**** Available records

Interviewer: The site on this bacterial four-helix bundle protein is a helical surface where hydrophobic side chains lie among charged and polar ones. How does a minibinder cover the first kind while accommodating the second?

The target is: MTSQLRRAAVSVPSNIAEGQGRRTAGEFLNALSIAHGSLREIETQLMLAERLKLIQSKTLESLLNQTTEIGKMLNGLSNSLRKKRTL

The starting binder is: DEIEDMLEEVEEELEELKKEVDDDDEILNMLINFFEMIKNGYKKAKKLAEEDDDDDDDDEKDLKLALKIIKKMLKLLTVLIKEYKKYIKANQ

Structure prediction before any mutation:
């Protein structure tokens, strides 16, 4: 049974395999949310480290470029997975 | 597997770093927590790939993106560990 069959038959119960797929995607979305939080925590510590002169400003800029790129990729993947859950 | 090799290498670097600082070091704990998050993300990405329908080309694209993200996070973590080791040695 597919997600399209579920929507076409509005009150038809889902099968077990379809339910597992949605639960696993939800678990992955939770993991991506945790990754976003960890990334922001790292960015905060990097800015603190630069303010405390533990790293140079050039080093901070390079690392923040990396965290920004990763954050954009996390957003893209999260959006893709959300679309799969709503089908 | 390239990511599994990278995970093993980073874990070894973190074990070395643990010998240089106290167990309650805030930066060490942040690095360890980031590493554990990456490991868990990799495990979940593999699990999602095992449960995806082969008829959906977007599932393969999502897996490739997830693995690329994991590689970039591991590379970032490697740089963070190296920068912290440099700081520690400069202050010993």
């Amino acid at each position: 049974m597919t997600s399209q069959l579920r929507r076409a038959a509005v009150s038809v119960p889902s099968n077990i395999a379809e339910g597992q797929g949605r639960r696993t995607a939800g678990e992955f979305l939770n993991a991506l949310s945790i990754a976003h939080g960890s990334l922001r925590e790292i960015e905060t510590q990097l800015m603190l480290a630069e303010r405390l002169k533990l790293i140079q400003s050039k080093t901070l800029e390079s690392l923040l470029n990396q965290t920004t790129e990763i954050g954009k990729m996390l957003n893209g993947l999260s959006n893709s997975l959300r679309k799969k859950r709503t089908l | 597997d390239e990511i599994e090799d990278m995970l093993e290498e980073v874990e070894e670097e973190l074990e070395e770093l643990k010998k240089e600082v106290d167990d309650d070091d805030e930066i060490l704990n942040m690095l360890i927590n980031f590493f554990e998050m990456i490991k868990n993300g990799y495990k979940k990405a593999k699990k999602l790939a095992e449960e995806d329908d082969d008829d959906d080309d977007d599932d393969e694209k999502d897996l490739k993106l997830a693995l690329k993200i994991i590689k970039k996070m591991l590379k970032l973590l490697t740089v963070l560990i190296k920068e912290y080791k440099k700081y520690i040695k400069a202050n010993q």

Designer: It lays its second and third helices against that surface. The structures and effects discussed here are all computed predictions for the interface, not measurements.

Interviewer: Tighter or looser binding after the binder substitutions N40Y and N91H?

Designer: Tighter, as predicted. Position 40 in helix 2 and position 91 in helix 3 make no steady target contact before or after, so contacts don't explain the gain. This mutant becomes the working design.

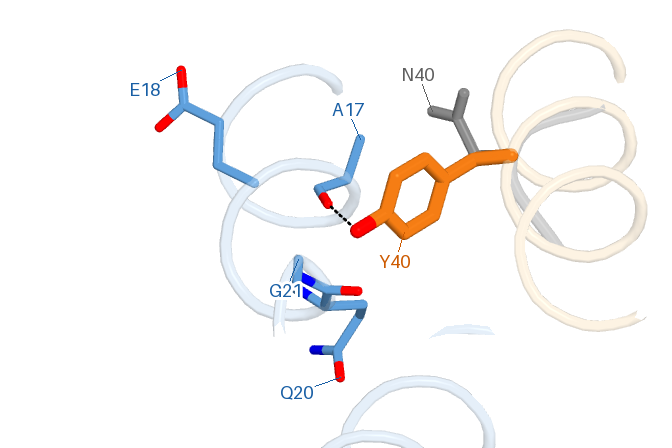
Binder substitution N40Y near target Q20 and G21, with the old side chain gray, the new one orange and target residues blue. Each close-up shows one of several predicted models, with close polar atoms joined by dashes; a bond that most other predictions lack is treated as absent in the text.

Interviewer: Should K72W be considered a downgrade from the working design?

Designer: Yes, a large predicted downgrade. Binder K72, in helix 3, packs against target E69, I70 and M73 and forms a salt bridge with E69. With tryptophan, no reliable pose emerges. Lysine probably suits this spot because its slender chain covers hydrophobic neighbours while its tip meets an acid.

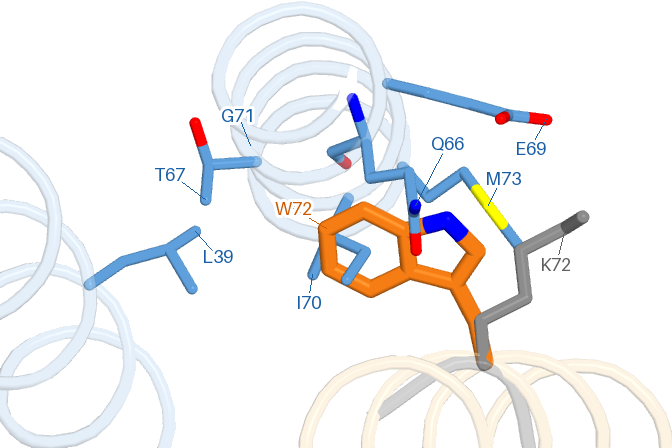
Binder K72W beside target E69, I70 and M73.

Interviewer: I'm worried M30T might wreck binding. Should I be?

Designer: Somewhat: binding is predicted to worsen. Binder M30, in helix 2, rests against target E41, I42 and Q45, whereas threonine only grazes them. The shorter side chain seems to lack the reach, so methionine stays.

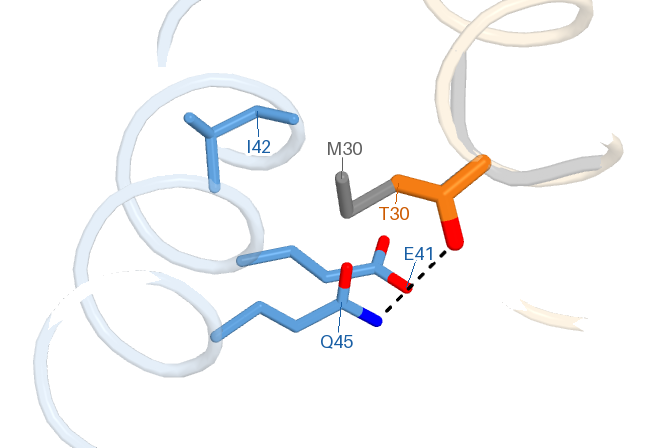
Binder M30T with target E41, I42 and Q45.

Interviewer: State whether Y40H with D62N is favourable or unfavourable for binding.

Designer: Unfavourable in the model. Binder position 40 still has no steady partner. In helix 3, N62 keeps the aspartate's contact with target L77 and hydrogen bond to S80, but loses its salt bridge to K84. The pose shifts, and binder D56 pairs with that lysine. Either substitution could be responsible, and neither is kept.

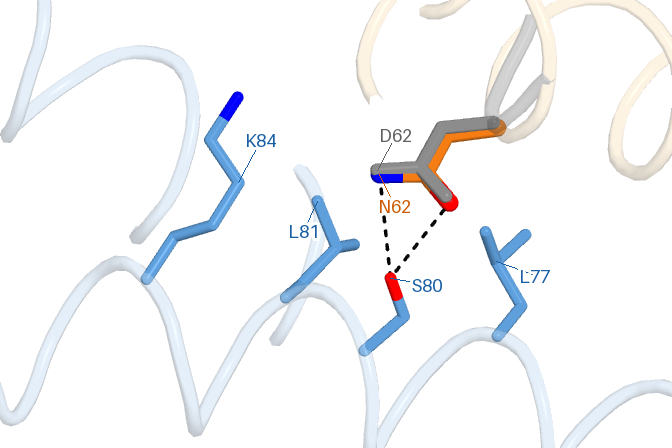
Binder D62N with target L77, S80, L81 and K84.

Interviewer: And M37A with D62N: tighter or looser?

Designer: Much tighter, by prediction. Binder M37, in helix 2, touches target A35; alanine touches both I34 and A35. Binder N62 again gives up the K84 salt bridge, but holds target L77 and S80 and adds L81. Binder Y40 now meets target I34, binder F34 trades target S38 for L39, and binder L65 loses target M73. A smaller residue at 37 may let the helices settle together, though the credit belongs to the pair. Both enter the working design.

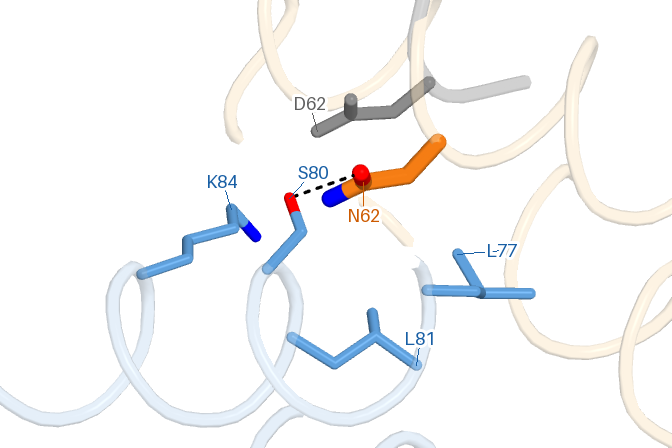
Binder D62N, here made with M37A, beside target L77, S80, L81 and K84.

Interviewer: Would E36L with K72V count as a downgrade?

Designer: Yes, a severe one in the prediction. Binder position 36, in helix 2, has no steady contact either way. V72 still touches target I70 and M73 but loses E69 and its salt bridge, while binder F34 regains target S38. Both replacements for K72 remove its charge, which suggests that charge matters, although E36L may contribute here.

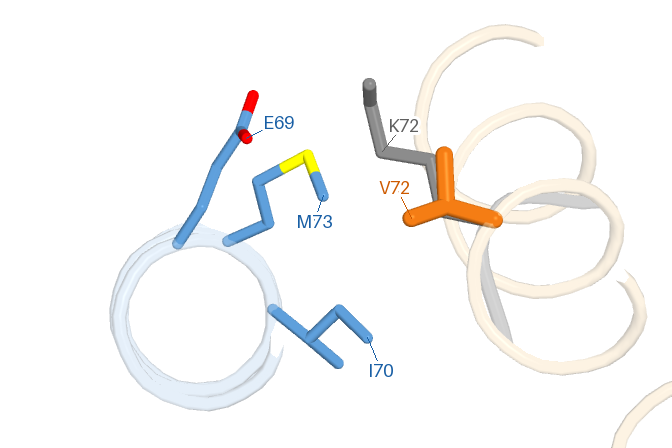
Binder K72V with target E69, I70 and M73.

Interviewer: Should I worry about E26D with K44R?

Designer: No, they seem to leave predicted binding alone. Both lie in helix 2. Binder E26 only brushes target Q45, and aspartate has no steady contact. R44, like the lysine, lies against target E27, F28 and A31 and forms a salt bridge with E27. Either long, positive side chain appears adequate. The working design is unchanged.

********

### Work item
From the entries, copy every line in which the string "that" can be found.

### Solved exercise
Designer: It lays its second and third helices against that surface. The structures and effects discussed here are all computed predictions for the interface, not measurements.
Binder substitution N40Y near target Q20 and G21, with the old side chain gray, the new one orange and target residues blue. Each close-up shows one of several predicted models, with close polar atoms joined by dashes; a bond that most other predictions lack is treated as absent in the text.
Designer: Unfavourable in the model. Binder position 40 still has no steady partner. In helix 3, N62 keeps the aspartate's contact with target L77 and hydrogen bond to S80, but loses its salt bridge to K84. The pose shifts, and binder D56 pairs with that lysine. Either substitution could be responsible, and neither is kept.
Designer: Yes, a severe one in the prediction. Binder position 36, in helix 2, has no steady contact either way. V72 still touches target I70 and M73 but loses E69 and its salt bridge, while binder F34 regains target S38. Both replacements for K72 remove its charge, which suggests that charge matters, although E36L may contribute here.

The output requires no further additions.